Task to complete — Leave out all images and set down the records exactly as given.

───── Input material ─────

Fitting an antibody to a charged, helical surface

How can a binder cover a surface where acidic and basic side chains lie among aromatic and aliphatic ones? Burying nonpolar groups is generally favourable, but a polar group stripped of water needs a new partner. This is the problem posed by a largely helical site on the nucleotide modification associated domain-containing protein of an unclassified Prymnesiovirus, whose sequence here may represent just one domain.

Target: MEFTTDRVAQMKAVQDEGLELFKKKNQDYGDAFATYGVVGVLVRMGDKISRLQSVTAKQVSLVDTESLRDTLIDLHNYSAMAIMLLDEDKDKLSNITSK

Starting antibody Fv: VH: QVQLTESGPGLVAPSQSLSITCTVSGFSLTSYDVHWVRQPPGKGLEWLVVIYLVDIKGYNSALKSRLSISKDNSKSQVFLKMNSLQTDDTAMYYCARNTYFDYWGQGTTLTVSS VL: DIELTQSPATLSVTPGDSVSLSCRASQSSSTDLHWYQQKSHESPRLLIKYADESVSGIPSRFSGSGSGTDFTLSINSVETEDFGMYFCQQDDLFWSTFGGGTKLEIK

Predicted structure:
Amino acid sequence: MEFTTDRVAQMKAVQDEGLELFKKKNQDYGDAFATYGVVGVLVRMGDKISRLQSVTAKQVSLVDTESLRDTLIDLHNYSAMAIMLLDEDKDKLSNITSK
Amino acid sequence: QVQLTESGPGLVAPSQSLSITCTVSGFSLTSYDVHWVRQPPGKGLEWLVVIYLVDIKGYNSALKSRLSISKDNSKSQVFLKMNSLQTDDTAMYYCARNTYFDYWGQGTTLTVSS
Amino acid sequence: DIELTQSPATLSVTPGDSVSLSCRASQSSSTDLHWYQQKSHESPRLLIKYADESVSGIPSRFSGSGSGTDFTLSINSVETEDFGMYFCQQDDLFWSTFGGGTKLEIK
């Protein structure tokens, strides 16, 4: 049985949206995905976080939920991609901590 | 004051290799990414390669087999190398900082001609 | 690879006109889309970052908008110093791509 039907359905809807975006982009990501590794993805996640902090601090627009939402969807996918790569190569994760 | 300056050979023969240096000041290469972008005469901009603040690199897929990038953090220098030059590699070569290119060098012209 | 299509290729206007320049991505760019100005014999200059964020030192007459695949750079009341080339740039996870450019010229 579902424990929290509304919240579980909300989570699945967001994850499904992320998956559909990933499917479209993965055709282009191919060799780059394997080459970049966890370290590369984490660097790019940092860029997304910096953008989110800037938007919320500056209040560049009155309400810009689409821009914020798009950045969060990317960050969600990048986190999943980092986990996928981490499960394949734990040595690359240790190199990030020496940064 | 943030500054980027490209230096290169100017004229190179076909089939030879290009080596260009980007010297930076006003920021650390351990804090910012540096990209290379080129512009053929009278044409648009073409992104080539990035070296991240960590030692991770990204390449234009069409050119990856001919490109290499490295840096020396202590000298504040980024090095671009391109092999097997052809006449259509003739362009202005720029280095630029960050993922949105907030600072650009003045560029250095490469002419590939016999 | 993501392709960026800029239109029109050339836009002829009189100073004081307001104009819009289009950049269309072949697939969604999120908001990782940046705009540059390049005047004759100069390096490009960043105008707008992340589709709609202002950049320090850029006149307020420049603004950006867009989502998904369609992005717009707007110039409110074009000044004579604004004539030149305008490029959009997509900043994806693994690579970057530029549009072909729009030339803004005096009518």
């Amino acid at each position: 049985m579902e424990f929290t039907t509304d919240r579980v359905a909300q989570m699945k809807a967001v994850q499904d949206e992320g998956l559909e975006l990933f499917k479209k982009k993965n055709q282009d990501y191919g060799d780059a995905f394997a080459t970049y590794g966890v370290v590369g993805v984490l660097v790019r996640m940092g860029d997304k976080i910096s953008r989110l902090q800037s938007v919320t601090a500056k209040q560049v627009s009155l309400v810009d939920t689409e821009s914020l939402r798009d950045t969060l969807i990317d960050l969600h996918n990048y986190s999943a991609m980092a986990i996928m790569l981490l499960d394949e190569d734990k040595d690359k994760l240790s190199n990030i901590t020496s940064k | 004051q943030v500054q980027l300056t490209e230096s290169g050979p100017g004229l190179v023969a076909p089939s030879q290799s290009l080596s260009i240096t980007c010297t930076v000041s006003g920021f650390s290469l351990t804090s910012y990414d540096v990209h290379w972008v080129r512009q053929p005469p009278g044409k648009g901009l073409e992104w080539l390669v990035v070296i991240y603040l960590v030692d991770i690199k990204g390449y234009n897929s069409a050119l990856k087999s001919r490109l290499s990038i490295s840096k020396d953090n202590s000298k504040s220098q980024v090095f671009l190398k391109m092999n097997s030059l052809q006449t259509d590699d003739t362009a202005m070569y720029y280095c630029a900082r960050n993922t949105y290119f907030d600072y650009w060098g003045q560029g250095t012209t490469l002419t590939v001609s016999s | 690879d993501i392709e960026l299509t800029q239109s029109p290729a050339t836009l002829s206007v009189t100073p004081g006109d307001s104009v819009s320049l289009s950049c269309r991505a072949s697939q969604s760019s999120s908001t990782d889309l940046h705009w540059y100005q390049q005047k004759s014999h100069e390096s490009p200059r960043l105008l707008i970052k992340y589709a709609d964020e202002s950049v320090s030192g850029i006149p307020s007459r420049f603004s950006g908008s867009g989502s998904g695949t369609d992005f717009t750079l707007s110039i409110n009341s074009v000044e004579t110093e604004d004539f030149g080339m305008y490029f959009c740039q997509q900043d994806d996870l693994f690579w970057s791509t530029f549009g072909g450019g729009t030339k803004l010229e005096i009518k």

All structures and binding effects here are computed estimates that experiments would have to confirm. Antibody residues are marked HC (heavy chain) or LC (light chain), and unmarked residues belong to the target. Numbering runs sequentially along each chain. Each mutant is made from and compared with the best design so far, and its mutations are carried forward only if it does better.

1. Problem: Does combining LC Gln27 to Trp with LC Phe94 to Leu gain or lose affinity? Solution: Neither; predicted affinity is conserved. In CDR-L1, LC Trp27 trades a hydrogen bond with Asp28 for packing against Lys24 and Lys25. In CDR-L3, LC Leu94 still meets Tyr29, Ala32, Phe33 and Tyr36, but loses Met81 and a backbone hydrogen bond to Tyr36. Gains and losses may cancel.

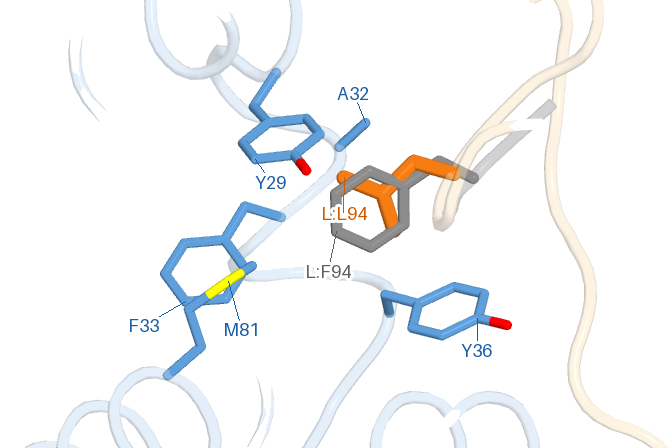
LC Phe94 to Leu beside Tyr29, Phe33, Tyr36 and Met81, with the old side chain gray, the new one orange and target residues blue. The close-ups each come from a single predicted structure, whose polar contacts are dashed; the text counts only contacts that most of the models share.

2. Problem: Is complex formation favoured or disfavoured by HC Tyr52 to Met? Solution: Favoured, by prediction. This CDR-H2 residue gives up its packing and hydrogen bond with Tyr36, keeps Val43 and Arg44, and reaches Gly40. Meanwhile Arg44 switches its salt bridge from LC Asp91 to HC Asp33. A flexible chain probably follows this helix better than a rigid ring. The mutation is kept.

─────

Expected answer —
Fitting an antibody to a charged, helical surface

How can a binder cover a surface where acidic and basic side chains lie among aromatic and aliphatic ones? Burying nonpolar groups is generally favourable, but a polar group stripped of water needs a new partner. This is the problem posed by a largely helical site on the nucleotide modification associated domain-containing protein of an unclassified Prymnesiovirus, whose sequence here may represent just one domain.

Target: MEFTTDRVAQMKAVQDEGLELFKKKNQDYGDAFATYGVVGVLVRMGDKISRLQSVTAKQVSLVDTESLRDTLIDLHNYSAMAIMLLDEDKDKLSNITSK

Starting antibody Fv: VH: QVQLTESGPGLVAPSQSLSITCTVSGFSLTSYDVHWVRQPPGKGLEWLVVIYLVDIKGYNSALKSRLSISKDNSKSQVFLKMNSLQTDDTAMYYCARNTYFDYWGQGTTLTVSS VL: DIELTQSPATLSVTPGDSVSLSCRASQSSSTDLHWYQQKSHESPRLLIKYADESVSGIPSRFSGSGSGTDFTLSINSVETEDFGMYFCQQDDLFWSTFGGGTKLEIK

Predicted structure:
Amino acid sequence: MEFTTDRVAQMKAVQDEGLELFKKKNQDYGDAFATYGVVGVLVRMGDKISRLQSVTAKQVSLVDTESLRDTLIDLHNYSAMAIMLLDEDKDKLSNITSK
Amino acid sequence: QVQLTESGPGLVAPSQSLSITCTVSGFSLTSYDVHWVRQPPGKGLEWLVVIYLVDIKGYNSALKSRLSISKDNSKSQVFLKMNSLQTDDTAMYYCARNTYFDYWGQGTTLTVSS
Amino acid sequence: DIELTQSPATLSVTPGDSVSLSCRASQSSSTDLHWYQQKSHESPRLLIKYADESVSGIPSRFSGSGSGTDFTLSINSVETEDFGMYFCQQDDLFWSTFGGGTKLEIK
């Protein structure tokens, strides 16, 4: 049985949206995905976080939920991609901590 | 004051290799990414390669087999190398900082001609 | 690879006109889309970052908008110093791509 039907359905809807975006982009990501590794993805996640902090601090627009939402969807996918790569190569994760 | 300056050979023969240096000041290469972008005469901009603040690199897929990038953090220098030059590699070569290119060098012209 | 299509290729206007320049991505760019100005014999200059964020030192007459695949750079009341080339740039996870450019010229 579902424990929290509304919240579980909300989570699945967001994850499904992320998956559909990933499917479209993965055709282009191919060799780059394997080459970049966890370290590369984490660097790019940092860029997304910096953008989110800037938007919320500056209040560049009155309400810009689409821009914020798009950045969060990317960050969600990048986190999943980092986990996928981490499960394949734990040595690359240790190199990030020496940064 | 943030500054980027490209230096290169100017004229190179076909089939030879290009080596260009980007010297930076006003920021650390351990804090910012540096990209290379080129512009053929009278044409648009073409992104080539990035070296991240960590030692991770990204390449234009069409050119990856001919490109290499490295840096020396202590000298504040980024090095671009391109092999097997052809006449259509003739362009202005720029280095630029960050993922949105907030600072650009003045560029250095490469002419590939016999 | 993501392709960026800029239109029109050339836009002829009189100073004081307001104009819009289009950049269309072949697939969604999120908001990782940046705009540059390049005047004759100069390096490009960043105008707008992340589709709609202002950049320090850029006149307020420049603004950006867009989502998904369609992005717009707007110039409110074009000044004579604004004539030149305008490029959009997509900043994806693994690579970057530029549009072909729009030339803004005096009518």
């Amino acid at each position: 049985m579902e424990f929290t039907t509304d919240r579980v359905a909300q989570m699945k809807a967001v994850q499904d949206e992320g998956l559909e975006l990933f499917k479209k982009k993965n055709q282009d990501y191919g060799d780059a995905f394997a080459t970049y590794g966890v370290v590369g993805v984490l660097v790019r996640m940092g860029d997304k976080i910096s953008r989110l902090q800037s938007v919320t601090a500056k209040q560049v627009s009155l309400v810009d939920t689409e821009s914020l939402r798009d950045t969060l969807i990317d960050l969600h996918n990048y986190s999943a991609m980092a986990i996928m790569l981490l499960d394949e190569d734990k040595d690359k994760l240790s190199n990030i901590t020496s940064k | 004051q943030v500054q980027l300056t490209e230096s290169g050979p100017g004229l190179v023969a076909p089939s030879q290799s290009l080596s260009i240096t980007c010297t930076v000041s006003g920021f650390s290469l351990t804090s910012y990414d540096v990209h290379w972008v080129r512009q053929p005469p009278g044409k648009g901009l073409e992104w080539l390669v990035v070296i991240y603040l960590v030692d991770i690199k990204g390449y234009n897929s069409a050119l990856k087999s001919r490109l290499s990038i490295s840096k020396d953090n202590s000298k504040s220098q980024v090095f671009l190398k391109m092999n097997s030059l052809q006449t259509d590699d003739t362009a202005m070569y720029y280095c630029a900082r960050n993922t949105y290119f907030d600072y650009w060098g003045q560029g250095t012209t490469l002419t590939v001609s016999s | 690879d993501i392709e960026l299509t800029q239109s029109p290729a050339t836009l002829s206007v009189t100073p004081g006109d307001s104009v819009s320049l289009s950049c269309r991505a072949s697939q969604s760019s999120s908001t990782d889309l940046h705009w540059y100005q390049q005047k004759s014999h100069e390096s490009p200059r960043l105008l707008i970052k992340y589709a709609d964020e202002s950049v320090s030192g850029i006149p307020s007459r420049f603004s950006g908008s867009g989502s998904g695949t369609d992005f717009t750079l707007s110039i409110n009341s074009v000044e004579t110093e604004d004539f030149g080339m305008y490029f959009c740039q997509q900043d994806d996870l693994f690579w970057s791509t530029f549009g072909g450019g729009t030339k803004l010229e005096i009518k």

All structures and binding effects here are computed estimates that experiments would have to confirm. Antibody residues are marked HC (heavy chain) or LC (light chain), and unmarked residues belong to the target. Numbering runs sequentially along each chain. Each mutant is made from and compared with the best design so far, and its mutations are carried forward only if it does better.

1. Problem: Does combining LC Gln27 to Trp with LC Phe94 to Leu gain or lose affinity? Solution: Neither; predicted affinity is conserved. In CDR-L1, LC Trp27 trades a hydrogen bond with Asp28 for packing against Lys24 and Lys25. In CDR-L3, LC Leu94 still meets Tyr29, Ala32, Phe33 and Tyr36, but loses Met81 and a backbone hydrogen bond to Tyr36. Gains and losses may cancel.

LC Phe94 to Leu beside Tyr29, Phe33, Tyr36 and Met81, with the old side chain gray, the new one orange and target residues blue. The close-ups each come from a single predicted structure, whose polar contacts are dashed; the text counts only contacts that most of the models share.

2. Problem: Is complex formation favoured or disfavoured by HC Tyr52 to Met? Solution: Favoured, by prediction. This CDR-H2 residue gives up its packing and hydrogen bond with Tyr36, keeps Val43 and Arg44, and reaches Gly40. Meanwhile Arg44 switches its salt bridge from LC Asp91 to HC Asp33. A flexible chain probably follows this helix better than a rigid ring. The mutation is kept.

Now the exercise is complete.